While we were there we visited a coconut plantation  in Barangay Rosalino near the town of  Pitogo, which is about a  20 minute jeepney ride from Gumaca.  Walking through this forest-like area was very relaxing and so quiet that the only sound was that of birds singing.  As such,  it was the highlight of my visit.

Lydia, who has a love for landscaping and a talent to match, spent time on beautification of a property which we own in Gumaca and have up for sale. She is in her element with this kind of work and does it with the passion of an artist, shaping the land and creating a rolling hillside garden. 

The only downside of our visit was the weather, which was miserably hot and humid. But it  certainly was no worse than that in Metro-Manila. Just about the time we left Gumaca in the middle of the week,  the extended heat spell over this part of Luzon finally broke, and the weather has since turned a bit rainy.

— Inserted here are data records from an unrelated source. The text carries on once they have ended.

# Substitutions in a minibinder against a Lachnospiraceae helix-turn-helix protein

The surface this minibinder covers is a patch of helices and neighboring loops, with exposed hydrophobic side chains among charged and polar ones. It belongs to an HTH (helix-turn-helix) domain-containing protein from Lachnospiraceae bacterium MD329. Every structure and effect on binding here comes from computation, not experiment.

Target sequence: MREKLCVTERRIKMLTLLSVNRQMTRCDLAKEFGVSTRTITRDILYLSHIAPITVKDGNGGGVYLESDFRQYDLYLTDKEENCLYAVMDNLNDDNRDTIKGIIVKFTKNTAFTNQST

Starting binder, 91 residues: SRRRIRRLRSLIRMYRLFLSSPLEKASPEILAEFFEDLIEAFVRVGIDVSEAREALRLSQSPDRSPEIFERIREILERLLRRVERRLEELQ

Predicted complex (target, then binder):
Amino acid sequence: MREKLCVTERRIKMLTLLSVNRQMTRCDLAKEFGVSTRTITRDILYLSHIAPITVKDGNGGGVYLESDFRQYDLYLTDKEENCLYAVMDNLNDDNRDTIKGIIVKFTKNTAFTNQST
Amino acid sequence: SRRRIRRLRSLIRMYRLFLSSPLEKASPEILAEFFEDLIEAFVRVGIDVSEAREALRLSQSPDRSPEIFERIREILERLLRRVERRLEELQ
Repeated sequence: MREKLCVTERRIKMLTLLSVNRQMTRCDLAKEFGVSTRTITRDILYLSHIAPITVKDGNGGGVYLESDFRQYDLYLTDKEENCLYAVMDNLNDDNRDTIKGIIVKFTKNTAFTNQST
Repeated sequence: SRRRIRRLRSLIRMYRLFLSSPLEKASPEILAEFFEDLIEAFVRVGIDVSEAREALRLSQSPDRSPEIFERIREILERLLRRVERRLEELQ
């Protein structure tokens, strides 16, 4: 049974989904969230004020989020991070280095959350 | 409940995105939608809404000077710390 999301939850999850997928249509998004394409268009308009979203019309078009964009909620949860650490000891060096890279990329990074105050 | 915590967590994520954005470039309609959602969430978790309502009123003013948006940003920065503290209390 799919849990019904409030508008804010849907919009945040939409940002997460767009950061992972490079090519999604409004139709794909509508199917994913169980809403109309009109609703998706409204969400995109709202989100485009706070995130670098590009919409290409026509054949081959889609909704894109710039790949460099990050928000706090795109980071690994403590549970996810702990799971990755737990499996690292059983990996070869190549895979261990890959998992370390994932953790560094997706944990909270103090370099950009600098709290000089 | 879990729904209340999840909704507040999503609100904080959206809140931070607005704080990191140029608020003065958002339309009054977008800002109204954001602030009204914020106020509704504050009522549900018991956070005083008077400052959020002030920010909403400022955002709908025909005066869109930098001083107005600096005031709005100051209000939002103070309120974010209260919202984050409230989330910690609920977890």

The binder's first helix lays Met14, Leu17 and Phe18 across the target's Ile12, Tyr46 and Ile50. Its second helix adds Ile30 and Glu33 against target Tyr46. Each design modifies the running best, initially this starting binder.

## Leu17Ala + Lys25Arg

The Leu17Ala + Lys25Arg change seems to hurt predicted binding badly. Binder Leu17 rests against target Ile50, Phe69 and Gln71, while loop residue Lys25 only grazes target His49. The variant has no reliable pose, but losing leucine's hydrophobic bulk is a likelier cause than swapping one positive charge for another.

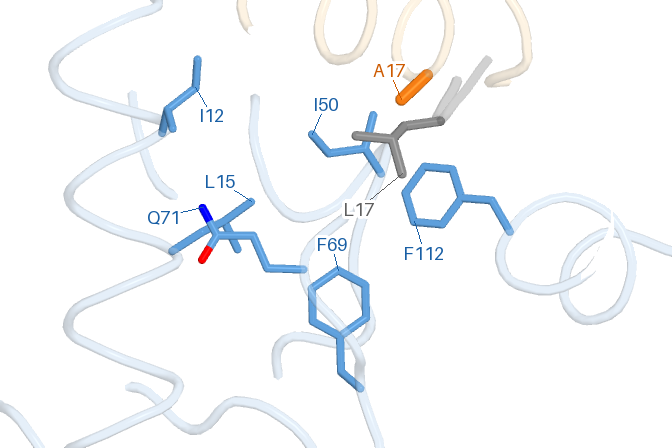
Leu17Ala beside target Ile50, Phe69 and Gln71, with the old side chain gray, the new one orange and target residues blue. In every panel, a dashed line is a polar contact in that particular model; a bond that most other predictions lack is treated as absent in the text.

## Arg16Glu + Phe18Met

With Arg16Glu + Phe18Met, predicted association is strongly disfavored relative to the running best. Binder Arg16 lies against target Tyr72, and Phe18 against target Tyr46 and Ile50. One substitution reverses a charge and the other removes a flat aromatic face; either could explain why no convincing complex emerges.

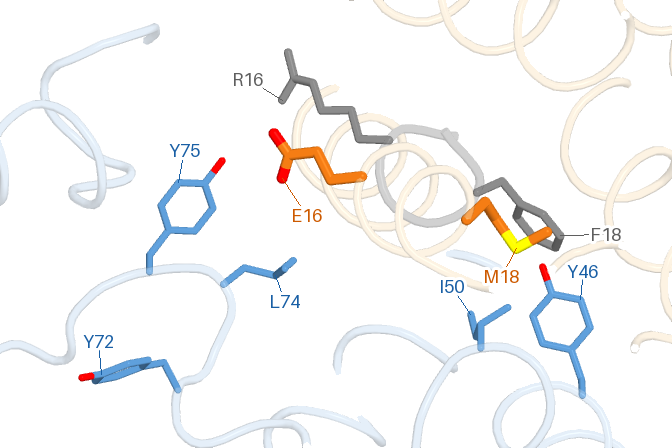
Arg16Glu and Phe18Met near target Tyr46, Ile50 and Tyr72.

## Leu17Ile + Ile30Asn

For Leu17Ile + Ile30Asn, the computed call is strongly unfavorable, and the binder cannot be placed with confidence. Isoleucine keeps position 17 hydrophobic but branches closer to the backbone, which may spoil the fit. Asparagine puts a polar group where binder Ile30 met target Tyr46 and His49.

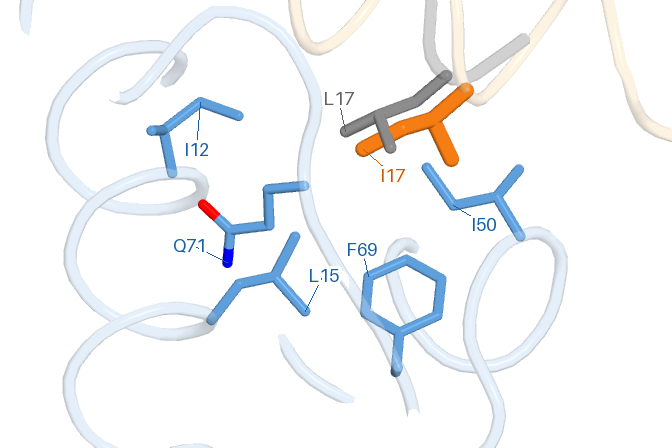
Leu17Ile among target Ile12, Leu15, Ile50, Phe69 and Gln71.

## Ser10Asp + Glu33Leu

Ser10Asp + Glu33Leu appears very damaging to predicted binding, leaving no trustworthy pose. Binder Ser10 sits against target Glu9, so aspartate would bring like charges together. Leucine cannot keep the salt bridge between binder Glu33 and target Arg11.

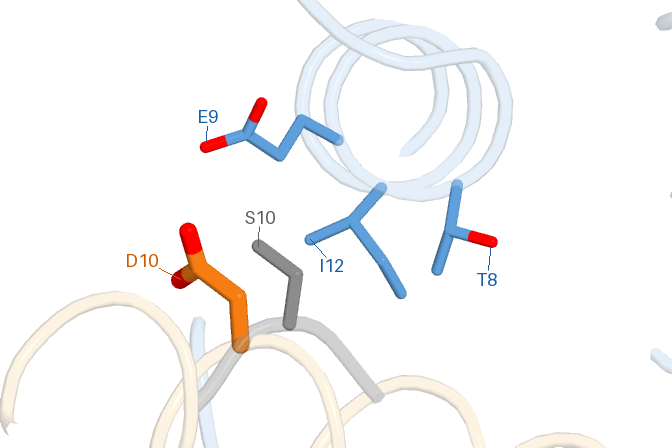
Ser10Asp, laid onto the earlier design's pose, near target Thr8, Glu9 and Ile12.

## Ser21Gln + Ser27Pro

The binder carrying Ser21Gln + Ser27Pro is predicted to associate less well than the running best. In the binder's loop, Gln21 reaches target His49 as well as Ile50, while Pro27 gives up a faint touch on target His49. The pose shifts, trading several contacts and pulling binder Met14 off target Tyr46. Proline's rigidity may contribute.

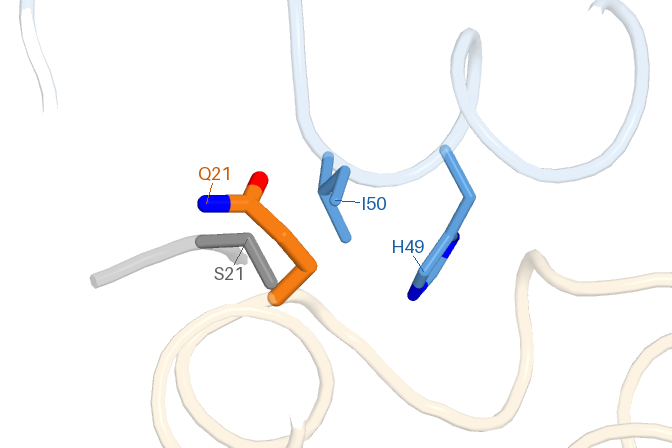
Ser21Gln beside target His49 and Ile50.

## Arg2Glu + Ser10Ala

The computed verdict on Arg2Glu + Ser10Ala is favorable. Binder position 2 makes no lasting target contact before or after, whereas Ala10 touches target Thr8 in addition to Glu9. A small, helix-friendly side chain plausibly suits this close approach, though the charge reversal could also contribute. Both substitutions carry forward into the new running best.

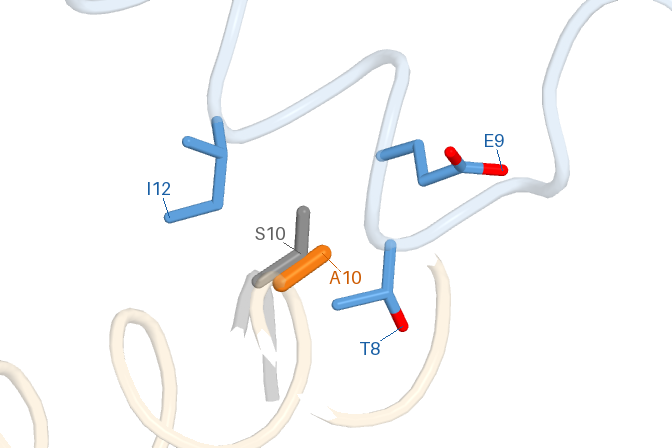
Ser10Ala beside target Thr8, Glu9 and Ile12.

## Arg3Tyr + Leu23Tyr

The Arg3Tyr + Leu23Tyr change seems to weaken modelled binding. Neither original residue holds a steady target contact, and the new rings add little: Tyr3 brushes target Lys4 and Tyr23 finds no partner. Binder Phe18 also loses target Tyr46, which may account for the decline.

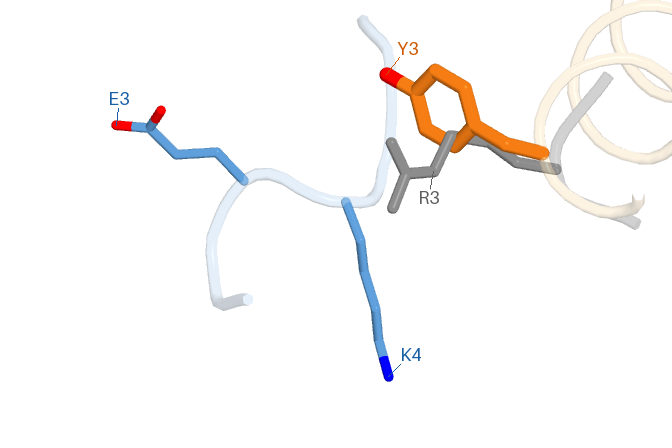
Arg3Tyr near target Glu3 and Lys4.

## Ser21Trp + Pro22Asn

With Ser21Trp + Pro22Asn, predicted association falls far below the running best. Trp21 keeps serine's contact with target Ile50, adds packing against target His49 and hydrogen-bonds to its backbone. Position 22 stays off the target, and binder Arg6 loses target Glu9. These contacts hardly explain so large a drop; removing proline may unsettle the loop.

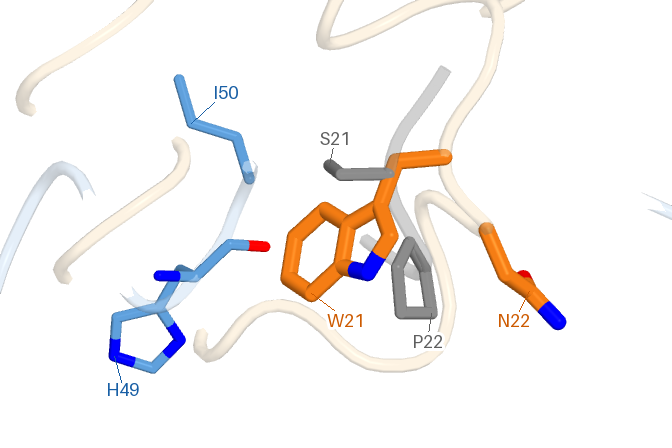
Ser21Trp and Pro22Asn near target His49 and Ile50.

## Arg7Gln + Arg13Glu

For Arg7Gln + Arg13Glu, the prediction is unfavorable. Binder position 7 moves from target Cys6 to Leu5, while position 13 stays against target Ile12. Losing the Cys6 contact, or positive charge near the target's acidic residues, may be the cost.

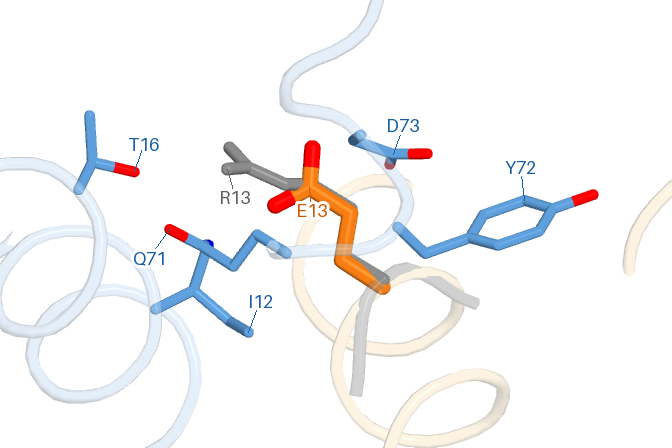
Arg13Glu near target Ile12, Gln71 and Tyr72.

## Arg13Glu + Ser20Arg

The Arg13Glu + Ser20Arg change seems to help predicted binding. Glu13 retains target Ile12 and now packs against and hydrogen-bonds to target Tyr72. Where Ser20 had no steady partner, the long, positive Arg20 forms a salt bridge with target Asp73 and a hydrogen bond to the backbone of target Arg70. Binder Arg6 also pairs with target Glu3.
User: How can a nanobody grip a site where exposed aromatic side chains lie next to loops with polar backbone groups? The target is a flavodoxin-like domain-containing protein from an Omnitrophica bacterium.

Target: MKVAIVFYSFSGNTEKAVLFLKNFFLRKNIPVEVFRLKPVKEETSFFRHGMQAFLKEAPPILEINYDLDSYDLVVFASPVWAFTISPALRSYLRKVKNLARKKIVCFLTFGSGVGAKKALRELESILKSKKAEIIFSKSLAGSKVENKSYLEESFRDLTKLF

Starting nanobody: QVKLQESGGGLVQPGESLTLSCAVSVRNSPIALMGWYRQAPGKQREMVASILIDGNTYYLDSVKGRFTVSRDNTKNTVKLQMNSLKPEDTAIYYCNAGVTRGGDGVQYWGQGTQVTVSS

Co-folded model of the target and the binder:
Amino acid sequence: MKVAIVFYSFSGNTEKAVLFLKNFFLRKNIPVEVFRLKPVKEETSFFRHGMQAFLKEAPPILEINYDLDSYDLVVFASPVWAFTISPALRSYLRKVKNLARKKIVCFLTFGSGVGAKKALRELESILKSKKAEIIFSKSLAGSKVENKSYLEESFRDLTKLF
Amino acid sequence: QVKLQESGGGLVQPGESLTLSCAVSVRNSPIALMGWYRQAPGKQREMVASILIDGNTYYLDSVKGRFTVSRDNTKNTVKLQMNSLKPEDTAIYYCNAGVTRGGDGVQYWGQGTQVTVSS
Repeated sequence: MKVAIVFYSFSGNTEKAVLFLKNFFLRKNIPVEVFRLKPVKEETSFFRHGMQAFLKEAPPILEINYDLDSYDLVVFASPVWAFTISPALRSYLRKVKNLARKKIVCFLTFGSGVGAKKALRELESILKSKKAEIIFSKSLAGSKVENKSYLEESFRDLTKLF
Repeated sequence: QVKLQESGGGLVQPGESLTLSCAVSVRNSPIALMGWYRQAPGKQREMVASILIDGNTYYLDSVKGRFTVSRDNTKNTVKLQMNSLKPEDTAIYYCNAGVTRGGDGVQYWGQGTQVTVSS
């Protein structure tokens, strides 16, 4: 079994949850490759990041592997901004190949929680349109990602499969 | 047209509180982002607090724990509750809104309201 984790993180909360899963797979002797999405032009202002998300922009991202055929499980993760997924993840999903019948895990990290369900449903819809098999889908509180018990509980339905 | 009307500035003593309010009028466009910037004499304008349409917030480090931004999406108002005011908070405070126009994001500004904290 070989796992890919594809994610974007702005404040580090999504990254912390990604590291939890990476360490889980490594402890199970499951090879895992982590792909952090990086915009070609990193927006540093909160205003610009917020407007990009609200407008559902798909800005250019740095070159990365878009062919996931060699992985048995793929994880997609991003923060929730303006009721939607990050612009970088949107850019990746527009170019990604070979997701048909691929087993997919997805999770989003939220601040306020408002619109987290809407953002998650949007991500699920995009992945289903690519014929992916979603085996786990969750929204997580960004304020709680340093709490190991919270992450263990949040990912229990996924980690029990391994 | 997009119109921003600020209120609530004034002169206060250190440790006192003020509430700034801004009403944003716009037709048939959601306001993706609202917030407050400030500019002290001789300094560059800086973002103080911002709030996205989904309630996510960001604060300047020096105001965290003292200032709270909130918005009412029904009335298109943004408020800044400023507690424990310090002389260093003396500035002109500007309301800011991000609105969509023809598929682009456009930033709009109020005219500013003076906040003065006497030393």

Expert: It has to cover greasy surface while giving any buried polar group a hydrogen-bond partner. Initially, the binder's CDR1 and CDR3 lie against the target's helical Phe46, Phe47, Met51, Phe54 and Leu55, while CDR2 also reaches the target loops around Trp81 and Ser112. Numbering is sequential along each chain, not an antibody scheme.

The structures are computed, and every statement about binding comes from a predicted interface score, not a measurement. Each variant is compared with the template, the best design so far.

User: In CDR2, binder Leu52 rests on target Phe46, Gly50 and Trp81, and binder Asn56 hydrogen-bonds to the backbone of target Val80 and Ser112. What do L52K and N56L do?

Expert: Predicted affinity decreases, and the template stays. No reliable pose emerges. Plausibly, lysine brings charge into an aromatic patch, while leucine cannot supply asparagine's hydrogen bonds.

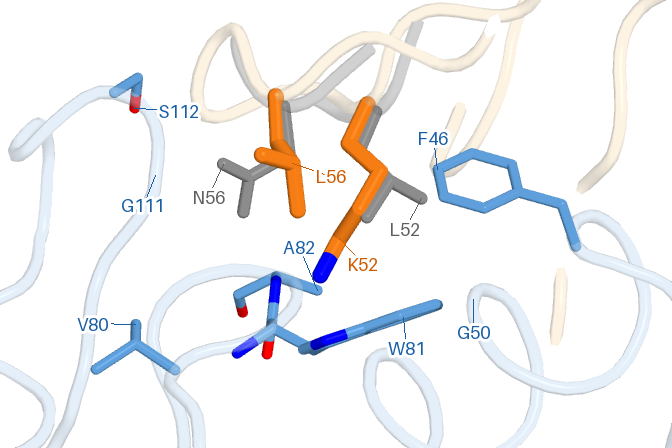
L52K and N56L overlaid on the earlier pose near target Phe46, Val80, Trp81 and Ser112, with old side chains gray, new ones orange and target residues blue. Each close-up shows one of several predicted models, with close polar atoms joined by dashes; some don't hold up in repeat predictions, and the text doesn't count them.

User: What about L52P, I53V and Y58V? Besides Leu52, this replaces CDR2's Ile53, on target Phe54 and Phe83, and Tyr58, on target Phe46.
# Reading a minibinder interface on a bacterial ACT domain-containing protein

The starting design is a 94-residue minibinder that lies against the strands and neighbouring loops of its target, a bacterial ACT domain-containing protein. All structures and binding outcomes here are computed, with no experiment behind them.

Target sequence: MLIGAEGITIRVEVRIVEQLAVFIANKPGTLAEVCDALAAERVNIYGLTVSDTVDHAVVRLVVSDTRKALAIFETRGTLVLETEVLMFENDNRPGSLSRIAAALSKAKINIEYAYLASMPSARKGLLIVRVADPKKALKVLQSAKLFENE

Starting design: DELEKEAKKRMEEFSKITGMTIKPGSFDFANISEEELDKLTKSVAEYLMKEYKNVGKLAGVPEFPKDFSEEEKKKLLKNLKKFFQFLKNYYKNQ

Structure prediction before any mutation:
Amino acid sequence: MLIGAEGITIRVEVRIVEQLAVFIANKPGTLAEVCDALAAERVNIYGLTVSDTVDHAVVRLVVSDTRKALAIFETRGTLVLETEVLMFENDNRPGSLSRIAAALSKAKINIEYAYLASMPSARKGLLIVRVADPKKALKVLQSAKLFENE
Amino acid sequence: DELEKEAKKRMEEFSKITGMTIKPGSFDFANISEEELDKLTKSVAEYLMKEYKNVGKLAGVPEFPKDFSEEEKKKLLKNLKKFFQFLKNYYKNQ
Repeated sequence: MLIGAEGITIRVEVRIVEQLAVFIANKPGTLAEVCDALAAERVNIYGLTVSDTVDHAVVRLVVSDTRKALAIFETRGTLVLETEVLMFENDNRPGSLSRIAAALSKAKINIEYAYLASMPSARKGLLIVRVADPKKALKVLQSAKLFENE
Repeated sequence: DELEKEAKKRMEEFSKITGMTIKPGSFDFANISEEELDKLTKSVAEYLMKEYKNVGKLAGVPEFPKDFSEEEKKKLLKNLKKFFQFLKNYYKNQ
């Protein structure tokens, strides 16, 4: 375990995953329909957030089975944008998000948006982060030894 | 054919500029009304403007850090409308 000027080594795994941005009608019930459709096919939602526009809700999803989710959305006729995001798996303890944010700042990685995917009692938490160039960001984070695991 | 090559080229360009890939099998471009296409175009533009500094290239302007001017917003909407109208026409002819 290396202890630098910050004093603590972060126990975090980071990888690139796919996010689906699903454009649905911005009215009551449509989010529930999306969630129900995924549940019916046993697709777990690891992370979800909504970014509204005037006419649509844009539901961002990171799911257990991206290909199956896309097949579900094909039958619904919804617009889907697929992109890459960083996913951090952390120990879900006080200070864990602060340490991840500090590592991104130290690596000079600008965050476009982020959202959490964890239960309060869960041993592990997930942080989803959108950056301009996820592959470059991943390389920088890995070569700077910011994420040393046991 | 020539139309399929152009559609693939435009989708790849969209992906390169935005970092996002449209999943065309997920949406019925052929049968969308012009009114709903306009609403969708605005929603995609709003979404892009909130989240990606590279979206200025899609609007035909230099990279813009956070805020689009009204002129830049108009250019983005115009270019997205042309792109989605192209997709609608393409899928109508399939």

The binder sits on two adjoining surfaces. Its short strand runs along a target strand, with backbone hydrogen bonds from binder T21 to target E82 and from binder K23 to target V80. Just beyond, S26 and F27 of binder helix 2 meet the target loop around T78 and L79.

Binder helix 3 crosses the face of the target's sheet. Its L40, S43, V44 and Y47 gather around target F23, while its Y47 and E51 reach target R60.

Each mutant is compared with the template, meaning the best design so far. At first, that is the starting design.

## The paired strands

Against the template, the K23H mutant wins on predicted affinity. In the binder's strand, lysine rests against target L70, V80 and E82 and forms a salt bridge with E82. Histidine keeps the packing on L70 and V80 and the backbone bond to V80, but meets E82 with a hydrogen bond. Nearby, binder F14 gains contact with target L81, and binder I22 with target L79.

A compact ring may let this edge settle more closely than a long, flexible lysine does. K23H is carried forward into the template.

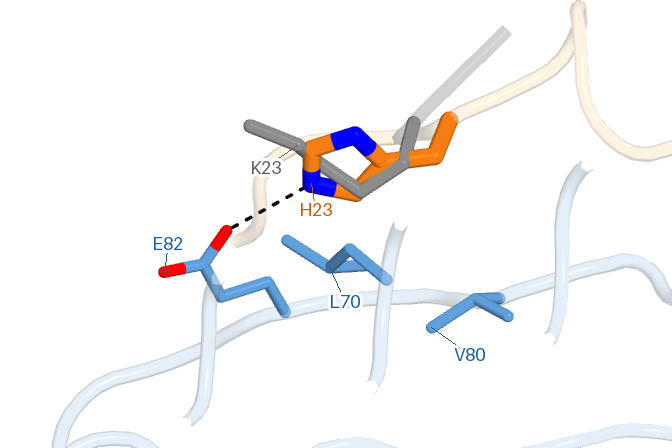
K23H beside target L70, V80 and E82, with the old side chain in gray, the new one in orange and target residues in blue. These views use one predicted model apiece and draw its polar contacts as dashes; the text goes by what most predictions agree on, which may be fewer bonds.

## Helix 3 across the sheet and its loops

I would like to visit Gumaca more often, but due to  health considerations lengthy bus rides are no longer my cup of  tea (Lydia tolerates them better than I do).  In all fairness, I should mention that the trip itself is actually broken up by a change of buses at the Grand Central  Terminal in Lucena City, about 3 hours from Metro-Manila.  Grand Central like its namesake is huge but-- including the the restrooms (which charge P5  for use)--surprisingly clean.  One of the better bus lines to Lucena City is Jac Liner, which offers air conditioned coaches, comfortable seats, and a movie.  The trip from Lucena City  to Gumaca and points south is not as pleasant.  The buses on all the lines heading in that direction are messy and not air conditioned. An alternate means of transportation to travel between M-Manila and Gumaca (and other destinations  of course)  would be to hire a car and driver.  However, that's a rather pricey proposition, about 10 times the price of a bus ticket.

Well, homebody that I am, I'm glad that I made the decision to take a break from my routine and make this journey. Despite the discomforts it was worth the trip.